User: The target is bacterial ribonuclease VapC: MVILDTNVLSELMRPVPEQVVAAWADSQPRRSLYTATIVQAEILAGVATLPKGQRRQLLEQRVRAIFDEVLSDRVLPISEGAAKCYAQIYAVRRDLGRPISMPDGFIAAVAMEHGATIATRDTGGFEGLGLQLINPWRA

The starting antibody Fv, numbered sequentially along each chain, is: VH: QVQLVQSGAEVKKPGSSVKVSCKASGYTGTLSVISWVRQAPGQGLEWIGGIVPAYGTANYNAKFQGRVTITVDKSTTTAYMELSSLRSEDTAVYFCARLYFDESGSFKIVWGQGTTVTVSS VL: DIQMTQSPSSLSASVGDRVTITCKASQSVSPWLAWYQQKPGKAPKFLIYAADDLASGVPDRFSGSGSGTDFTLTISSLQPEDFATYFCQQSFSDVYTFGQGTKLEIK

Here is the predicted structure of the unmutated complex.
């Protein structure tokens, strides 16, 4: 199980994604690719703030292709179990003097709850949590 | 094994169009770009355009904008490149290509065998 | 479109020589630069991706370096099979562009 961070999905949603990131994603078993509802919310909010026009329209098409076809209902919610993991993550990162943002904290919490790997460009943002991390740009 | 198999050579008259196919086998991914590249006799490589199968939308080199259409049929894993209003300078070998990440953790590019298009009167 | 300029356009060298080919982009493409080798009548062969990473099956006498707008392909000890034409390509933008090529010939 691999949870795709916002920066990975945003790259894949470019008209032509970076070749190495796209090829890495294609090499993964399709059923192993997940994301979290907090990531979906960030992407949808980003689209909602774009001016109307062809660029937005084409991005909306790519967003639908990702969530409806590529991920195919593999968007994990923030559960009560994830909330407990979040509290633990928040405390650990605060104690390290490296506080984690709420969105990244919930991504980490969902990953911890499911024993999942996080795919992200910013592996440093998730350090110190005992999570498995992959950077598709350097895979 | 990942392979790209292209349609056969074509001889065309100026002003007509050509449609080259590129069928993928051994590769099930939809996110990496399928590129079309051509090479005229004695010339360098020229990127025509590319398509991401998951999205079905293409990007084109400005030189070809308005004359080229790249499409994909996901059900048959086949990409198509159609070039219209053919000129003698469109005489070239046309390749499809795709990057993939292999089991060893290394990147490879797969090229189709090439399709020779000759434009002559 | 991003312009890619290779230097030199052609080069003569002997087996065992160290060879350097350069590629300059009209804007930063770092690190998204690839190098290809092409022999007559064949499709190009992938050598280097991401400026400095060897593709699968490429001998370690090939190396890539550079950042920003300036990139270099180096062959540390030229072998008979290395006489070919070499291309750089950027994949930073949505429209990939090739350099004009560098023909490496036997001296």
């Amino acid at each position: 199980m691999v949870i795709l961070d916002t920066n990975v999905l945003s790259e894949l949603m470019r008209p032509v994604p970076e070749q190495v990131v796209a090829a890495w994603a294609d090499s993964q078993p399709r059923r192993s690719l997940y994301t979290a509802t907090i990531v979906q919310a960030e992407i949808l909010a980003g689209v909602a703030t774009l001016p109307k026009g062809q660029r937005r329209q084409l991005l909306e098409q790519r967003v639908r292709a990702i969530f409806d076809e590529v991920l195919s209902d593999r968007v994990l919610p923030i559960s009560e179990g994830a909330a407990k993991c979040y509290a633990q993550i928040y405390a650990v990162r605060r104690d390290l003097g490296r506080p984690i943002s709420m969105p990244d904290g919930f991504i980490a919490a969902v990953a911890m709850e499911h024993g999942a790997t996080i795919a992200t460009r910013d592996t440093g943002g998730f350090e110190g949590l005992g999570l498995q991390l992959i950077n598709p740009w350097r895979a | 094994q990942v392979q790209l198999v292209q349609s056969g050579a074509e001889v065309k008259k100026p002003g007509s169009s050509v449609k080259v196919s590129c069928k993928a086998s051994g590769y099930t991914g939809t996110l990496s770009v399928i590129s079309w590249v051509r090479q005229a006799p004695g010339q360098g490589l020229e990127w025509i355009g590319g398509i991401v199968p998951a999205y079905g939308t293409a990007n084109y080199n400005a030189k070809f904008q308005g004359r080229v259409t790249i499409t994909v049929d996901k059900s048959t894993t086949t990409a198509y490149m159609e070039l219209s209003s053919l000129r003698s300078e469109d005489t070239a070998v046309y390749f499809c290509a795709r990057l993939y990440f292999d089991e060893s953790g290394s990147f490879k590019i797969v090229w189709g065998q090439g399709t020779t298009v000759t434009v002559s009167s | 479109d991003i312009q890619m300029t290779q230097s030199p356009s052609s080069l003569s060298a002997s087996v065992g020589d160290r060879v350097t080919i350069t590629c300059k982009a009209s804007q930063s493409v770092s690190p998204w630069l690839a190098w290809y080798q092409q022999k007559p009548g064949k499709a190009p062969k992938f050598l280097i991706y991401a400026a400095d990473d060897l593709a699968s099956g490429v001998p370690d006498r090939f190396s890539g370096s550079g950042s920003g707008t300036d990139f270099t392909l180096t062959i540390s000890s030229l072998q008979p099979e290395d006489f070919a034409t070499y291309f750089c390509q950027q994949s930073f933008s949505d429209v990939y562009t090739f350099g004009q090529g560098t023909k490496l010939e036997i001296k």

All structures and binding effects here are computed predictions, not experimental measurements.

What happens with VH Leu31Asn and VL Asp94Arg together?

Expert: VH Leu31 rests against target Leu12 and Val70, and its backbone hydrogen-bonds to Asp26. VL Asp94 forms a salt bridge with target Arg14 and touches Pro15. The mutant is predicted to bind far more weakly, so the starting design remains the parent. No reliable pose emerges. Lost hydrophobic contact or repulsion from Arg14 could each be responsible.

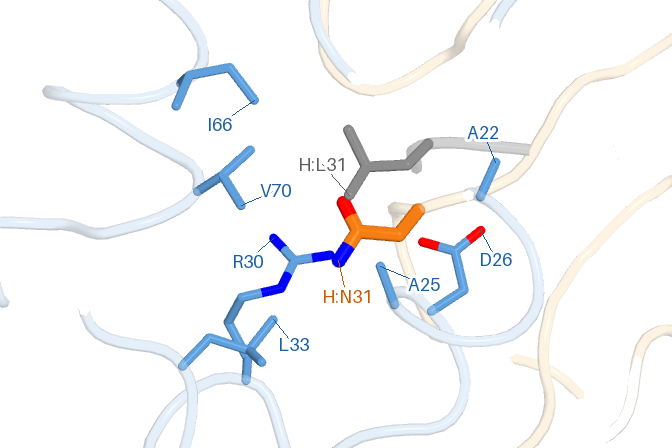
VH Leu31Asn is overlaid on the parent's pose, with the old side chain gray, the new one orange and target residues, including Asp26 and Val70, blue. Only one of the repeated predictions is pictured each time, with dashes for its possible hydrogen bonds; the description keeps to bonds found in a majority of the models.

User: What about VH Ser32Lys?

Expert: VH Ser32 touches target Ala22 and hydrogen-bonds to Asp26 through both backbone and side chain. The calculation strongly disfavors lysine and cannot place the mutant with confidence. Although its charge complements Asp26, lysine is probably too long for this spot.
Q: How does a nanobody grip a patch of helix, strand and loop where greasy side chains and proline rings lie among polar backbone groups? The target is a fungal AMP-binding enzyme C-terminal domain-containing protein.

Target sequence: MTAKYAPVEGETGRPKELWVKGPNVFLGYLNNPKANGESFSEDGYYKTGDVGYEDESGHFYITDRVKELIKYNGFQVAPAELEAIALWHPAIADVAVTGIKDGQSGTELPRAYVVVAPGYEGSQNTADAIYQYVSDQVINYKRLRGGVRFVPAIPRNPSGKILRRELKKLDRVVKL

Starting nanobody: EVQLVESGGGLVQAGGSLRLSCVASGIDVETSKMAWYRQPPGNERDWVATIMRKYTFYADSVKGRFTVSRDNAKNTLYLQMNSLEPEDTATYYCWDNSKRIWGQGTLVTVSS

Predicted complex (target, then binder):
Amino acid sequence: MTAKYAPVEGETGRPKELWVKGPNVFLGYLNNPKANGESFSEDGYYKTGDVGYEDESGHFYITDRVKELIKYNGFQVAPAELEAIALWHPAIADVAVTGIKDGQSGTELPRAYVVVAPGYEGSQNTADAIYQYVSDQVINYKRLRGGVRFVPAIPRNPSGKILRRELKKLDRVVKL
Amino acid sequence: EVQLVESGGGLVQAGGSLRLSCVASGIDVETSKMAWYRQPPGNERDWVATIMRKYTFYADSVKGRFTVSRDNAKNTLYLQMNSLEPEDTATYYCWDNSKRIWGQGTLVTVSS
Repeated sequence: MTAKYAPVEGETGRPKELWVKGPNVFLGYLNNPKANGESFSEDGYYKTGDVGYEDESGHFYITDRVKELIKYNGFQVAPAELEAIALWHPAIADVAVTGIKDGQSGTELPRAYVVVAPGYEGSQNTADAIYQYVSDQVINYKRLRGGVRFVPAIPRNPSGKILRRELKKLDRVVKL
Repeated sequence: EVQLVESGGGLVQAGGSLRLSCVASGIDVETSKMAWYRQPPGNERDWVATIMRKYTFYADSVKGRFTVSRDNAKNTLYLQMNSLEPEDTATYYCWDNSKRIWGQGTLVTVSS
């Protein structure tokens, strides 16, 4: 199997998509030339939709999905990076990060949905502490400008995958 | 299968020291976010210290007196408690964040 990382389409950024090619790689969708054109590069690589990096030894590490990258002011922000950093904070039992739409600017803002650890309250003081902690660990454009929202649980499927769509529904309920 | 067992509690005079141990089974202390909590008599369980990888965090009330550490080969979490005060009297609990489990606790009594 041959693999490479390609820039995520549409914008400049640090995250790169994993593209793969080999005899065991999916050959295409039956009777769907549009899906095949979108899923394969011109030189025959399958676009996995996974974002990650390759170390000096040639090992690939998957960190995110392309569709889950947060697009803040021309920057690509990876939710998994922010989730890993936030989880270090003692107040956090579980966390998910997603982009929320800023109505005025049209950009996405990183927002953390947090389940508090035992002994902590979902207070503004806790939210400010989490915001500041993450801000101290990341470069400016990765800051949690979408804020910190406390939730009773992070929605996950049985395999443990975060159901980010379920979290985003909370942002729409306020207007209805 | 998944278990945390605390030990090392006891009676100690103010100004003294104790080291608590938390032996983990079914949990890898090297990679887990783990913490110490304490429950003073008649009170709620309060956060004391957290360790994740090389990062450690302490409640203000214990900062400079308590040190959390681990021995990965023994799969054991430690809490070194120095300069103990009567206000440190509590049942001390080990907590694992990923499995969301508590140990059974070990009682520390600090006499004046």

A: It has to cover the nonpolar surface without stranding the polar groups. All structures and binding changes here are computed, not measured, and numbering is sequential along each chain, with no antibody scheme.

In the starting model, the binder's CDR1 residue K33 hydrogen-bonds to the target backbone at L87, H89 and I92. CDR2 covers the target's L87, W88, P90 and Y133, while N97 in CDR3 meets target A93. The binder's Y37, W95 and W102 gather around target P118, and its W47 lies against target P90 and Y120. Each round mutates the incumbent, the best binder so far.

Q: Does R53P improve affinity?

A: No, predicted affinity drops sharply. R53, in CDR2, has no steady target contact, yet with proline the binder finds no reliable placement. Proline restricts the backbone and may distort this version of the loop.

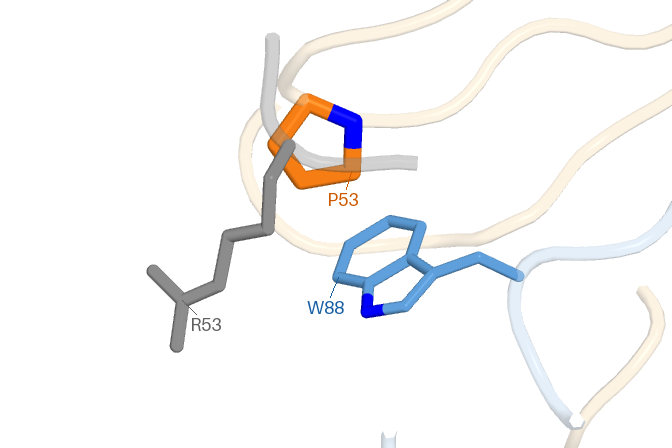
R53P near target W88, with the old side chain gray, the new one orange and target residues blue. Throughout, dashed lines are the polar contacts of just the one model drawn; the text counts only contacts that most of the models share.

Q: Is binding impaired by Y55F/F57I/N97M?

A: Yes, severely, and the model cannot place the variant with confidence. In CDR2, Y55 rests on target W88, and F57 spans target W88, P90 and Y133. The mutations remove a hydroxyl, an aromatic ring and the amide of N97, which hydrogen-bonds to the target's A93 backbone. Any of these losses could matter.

* * * * * * *

# Problem details:
Write only the number of lines in the entries that contain the word "MTAKYAPVEGETGRPKELWVKGPNVFLGYLNNPKANGESFSEDGYYKTGDVGYEDESGHFYITDRVKELIKYNGFQVAPAELEAIALWHPAIADVAVTGIKDGQSGTELPRAYVVVAPGYEGSQNTADAIYQYVSDQVINYKRLRGGVRFVPAIPRNPSGKILRRELKKLDRVVKL".

# Answer to the problem:
3